Coal is a vital commodity. As the report indicated back in March, 1962, it may be a very long time before we will reach the stage of extracting oil from coal, having regard to costs and other factors involved. The committee found that it was possible to reduce coal to its essential gases; that there were many by-product’s that could be won from it; and that there were many worthwhile avenues of research. There is the reserve material for this country in the event of a crisis. We at least have coal. We have not, as yet, sufficient quantities of oil.
– What about shale oil at Glen Davis? You could give us a run-down on that for an hour or so.
– I could, but I will not. I content myself with the comment that it was a disgrace for the Government to close down Glen Davis, which was a very good pilot testing place. It was a part of the policy to hand over such undertakings to private enterprise. Petrol was being won from shale, certainly at the high cost of 6s. a gallon, but it was worth while perservering with it, having regard to the total dependence of this country at that time upon imported oil. I say it was a disgrace that Glen Davis was closed, lt certainly was a betrayal of the interests of this country when the Government did not accept the offer of the Kwinana people to combine with Commonwealth Oil Refineries Limited and to give the Government a half interest in the undertaking in Western Australia. It would have been very useful for the Government to have gained a little knowhow and understanding of how the oil industry works.
Our view is that there ought to be a national fuel policy. We have put” that argument forward many times. It was the subject of a special debate in another place quite recently. There is no plan lo co-ordinate the thermal and the hydroelectric power, to consider the uses of coal, water and nuclear power, and to coordinate their uses to ensure that the raw materials upon which we are dependent are co-ordinated. We say that there should be a complete plan for the co-ordinated use of fuel. They are the reasons, amongst others, why, at this early hour of the morning, we have moved the amendment.

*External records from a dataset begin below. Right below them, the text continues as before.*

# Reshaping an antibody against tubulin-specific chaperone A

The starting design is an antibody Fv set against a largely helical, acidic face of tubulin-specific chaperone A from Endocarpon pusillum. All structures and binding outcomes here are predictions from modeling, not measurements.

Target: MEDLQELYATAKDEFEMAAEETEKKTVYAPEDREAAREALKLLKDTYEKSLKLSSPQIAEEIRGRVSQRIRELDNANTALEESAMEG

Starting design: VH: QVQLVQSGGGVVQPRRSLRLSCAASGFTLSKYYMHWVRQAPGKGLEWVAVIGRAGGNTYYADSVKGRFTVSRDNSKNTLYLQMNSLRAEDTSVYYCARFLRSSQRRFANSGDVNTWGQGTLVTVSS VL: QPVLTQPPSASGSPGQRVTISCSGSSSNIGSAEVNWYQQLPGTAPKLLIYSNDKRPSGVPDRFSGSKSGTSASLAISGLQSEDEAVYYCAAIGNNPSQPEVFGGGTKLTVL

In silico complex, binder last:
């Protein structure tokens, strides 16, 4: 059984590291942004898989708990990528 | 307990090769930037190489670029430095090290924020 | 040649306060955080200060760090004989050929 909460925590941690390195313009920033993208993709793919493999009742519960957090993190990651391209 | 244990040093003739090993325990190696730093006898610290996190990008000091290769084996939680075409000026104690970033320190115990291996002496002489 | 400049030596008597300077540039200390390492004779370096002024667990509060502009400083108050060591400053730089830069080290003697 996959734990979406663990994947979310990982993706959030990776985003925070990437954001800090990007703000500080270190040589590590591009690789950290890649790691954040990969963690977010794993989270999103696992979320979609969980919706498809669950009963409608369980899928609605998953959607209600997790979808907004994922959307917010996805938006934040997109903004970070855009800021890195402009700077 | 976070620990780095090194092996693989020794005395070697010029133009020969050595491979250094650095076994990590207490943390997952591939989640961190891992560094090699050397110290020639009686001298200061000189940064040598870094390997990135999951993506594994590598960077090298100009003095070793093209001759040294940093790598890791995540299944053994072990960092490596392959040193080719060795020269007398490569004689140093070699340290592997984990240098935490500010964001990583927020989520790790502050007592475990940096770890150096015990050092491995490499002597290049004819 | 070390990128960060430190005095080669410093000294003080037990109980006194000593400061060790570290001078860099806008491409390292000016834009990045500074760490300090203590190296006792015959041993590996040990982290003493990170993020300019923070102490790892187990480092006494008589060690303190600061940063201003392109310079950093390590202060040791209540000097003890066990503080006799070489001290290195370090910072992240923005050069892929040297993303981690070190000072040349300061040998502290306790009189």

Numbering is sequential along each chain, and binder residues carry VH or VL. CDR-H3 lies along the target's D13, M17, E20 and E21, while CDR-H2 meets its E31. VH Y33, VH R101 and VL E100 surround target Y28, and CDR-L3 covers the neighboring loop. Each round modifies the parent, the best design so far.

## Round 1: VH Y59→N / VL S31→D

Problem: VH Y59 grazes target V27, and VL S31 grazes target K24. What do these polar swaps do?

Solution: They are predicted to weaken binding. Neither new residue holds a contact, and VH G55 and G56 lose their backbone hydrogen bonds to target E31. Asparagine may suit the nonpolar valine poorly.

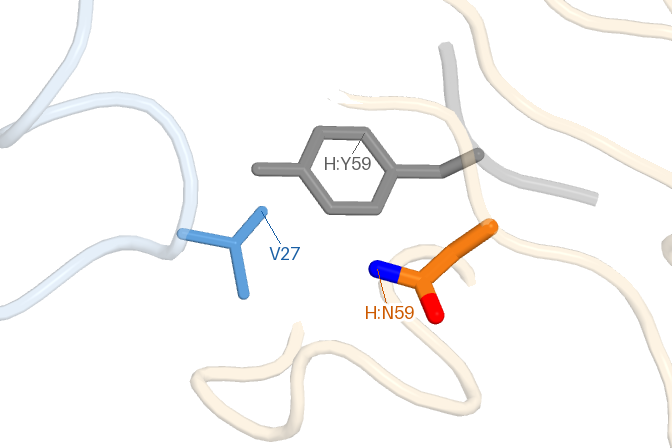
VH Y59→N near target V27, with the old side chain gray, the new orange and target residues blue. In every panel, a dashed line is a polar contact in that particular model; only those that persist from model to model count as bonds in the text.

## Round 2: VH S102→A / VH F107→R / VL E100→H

– I am bound to make the confession that the Leader of the Opposition (Senator McKenna), who has been complaining about moving an amendment in the early hours of the morning, seemed to me like a fourminute miler, so far as quality, capacity and stamina were concerned.
– Running on anger.
– I thought that might have been the case. I could not follow the meanderings of the Leader of the Opposition all the way, nor do 1 intend to pursue them in relation to the motion that he have moved. But I wish to make a couple of comments because I was impressed with one phrase which the honorable senator mentioned from time to time. It was that we should have a crash programme. If there is anything that disturbs me it is when people start to talk about crash programmes. Crash programmes seem to me to end as they are described - they crash. If there is anything in Australia that requires the most careful and calculated movement in relation to exploration, it is the search for oil. I feel that the Government should be congratulated on the methods which it has adopted in aiding the search for oil in Australia. In addition, I consider that the Leader of the Government in the Senate (Senator Sir William Spooner) should be congratulated personally on the care with which he has controlled the whole programme of oil search in this country. The Minister’s second-reading speech makes it quite clear how successful this programme has been. It is true, as Senator McKenna mentions, that we have discovered only one oilfield. But the essence of this matter is that we have to pursue the discovery of further oilfields by the use of greatly expanded activities of the Bureau of Mineral Resources in mapping, geological and geophysical surveys and in drilling for oil - the very expression that is used by Senator McKenna in his amendment. You cannot proceed with the drilling for oil any faster than you can map the areas in which drilling is to take place.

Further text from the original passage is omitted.